Volti, San Francisco’s 20-voice professional chamber choir, has achieved national recognition as pioneers in new vocal music: they were the first chorus to win ASCAP/Chorus America’s Adventurous Programming of Contemporary Music Award six times. This disc shows what the buzz is all about, with works by eight contemporary American composers, five of them commissioned and premiered by Volti, under its founder and artistic director Robert Geary.
Opening the disc is the first recording of all four movements of Aaron Jay Kernis’ stunning and hypnotic Ecstatic Meditations, named by the National Endowment for the Arts as an American Masterpiece of Choral Music. Also featured is the first recording of a major new work by Volti’s resident composer Mark Winges, Open the Book of What Happened (2005). Other never-before-recorded Volti commissions include Kurt Rohde’s Endless, a six-part setting of luminous, elliptical poetry by Jakob Stein (2007); Gabriela Lena Frank’s startling, rhythmic Ccollanan Maria!, a multicultural mix of traditional Catholic imagery with ancient Incan ritual (2004); two of Stacy Garrop’s Sonnets of Beauty and Music, part of her project to set 23 sonnets of Edna St. Vincent Millay (2006); and Eric Moe’s O the Flesh is Hot but the Heart is Cold (2005) – about which all we can say is that any piece of music based on a poem titled “Baked Alaska: a Theory of” just begs to be tasted.

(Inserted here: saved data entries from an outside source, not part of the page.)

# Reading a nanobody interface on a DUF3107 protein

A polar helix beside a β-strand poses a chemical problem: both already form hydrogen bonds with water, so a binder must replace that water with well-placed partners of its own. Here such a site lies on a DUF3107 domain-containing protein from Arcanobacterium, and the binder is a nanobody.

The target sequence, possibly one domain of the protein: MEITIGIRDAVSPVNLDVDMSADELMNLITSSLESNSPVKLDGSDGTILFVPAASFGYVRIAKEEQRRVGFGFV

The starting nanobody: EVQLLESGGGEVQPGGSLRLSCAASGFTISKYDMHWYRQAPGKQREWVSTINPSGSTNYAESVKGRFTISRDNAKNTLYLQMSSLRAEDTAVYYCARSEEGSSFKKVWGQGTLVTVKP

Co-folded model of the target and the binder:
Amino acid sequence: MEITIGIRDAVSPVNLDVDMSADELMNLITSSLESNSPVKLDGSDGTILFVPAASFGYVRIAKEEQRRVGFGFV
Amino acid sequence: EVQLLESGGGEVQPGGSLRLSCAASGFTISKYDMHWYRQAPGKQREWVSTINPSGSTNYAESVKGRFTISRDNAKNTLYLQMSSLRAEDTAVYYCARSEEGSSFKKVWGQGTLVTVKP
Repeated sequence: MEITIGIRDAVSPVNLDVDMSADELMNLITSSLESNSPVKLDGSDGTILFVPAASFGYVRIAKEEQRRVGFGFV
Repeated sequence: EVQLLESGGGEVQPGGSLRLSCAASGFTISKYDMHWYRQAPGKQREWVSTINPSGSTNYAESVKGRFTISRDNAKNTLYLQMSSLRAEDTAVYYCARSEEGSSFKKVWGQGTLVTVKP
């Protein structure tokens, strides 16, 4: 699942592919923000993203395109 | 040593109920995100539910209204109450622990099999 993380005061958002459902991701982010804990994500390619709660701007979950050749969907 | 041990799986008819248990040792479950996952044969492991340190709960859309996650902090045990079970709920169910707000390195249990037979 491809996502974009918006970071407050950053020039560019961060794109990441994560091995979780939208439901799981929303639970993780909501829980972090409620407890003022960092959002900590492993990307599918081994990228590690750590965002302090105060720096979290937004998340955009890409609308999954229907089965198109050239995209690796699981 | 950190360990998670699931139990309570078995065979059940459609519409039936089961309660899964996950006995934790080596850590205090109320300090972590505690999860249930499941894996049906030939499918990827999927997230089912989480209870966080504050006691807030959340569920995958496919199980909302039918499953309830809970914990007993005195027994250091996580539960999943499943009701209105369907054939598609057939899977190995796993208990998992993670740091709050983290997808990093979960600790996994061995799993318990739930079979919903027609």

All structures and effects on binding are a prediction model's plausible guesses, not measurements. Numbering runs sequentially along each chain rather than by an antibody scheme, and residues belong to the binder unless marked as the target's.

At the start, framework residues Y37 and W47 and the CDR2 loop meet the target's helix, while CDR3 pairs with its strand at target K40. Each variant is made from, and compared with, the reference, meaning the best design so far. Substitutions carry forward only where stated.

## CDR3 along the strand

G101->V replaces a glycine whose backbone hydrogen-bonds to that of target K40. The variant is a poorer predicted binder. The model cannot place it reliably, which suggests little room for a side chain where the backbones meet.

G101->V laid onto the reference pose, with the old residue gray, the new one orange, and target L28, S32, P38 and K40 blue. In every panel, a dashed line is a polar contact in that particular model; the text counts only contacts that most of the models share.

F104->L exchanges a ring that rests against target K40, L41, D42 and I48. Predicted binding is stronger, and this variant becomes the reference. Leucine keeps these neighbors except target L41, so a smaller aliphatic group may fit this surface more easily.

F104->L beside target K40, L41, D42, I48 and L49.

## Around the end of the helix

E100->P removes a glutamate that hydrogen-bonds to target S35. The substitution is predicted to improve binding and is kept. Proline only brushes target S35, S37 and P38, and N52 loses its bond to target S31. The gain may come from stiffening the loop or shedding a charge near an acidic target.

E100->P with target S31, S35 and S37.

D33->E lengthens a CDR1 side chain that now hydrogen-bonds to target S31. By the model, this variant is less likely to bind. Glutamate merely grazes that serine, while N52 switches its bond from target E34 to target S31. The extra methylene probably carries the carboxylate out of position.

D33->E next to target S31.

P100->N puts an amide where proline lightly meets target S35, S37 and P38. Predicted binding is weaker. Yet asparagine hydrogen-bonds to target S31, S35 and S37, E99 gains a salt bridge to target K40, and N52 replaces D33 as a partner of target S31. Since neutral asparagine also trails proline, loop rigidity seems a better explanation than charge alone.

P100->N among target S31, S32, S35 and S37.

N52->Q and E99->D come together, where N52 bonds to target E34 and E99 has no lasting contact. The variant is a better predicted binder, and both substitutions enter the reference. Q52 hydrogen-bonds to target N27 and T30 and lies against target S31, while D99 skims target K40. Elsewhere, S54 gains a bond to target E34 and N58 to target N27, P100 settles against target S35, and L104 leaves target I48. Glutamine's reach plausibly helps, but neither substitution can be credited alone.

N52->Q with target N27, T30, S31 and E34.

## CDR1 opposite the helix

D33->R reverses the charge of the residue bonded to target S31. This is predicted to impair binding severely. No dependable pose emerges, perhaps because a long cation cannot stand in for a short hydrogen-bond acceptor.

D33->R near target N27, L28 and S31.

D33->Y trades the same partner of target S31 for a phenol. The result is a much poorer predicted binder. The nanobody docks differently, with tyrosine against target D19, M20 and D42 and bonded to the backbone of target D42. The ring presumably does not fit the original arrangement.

Rounding out the generous collection of over 75 minutes of music are Ronald Caltabiano’s Metaphor (1994) (settings of three short poems – one each by Blake, Donne and Whitman – in playful comparisons of the behavior of insects to that of humans) and the “ancient,” by Volti’s standards, Two Motets of William Hawley (written way back in 1981, but too gorgeous not to be included here).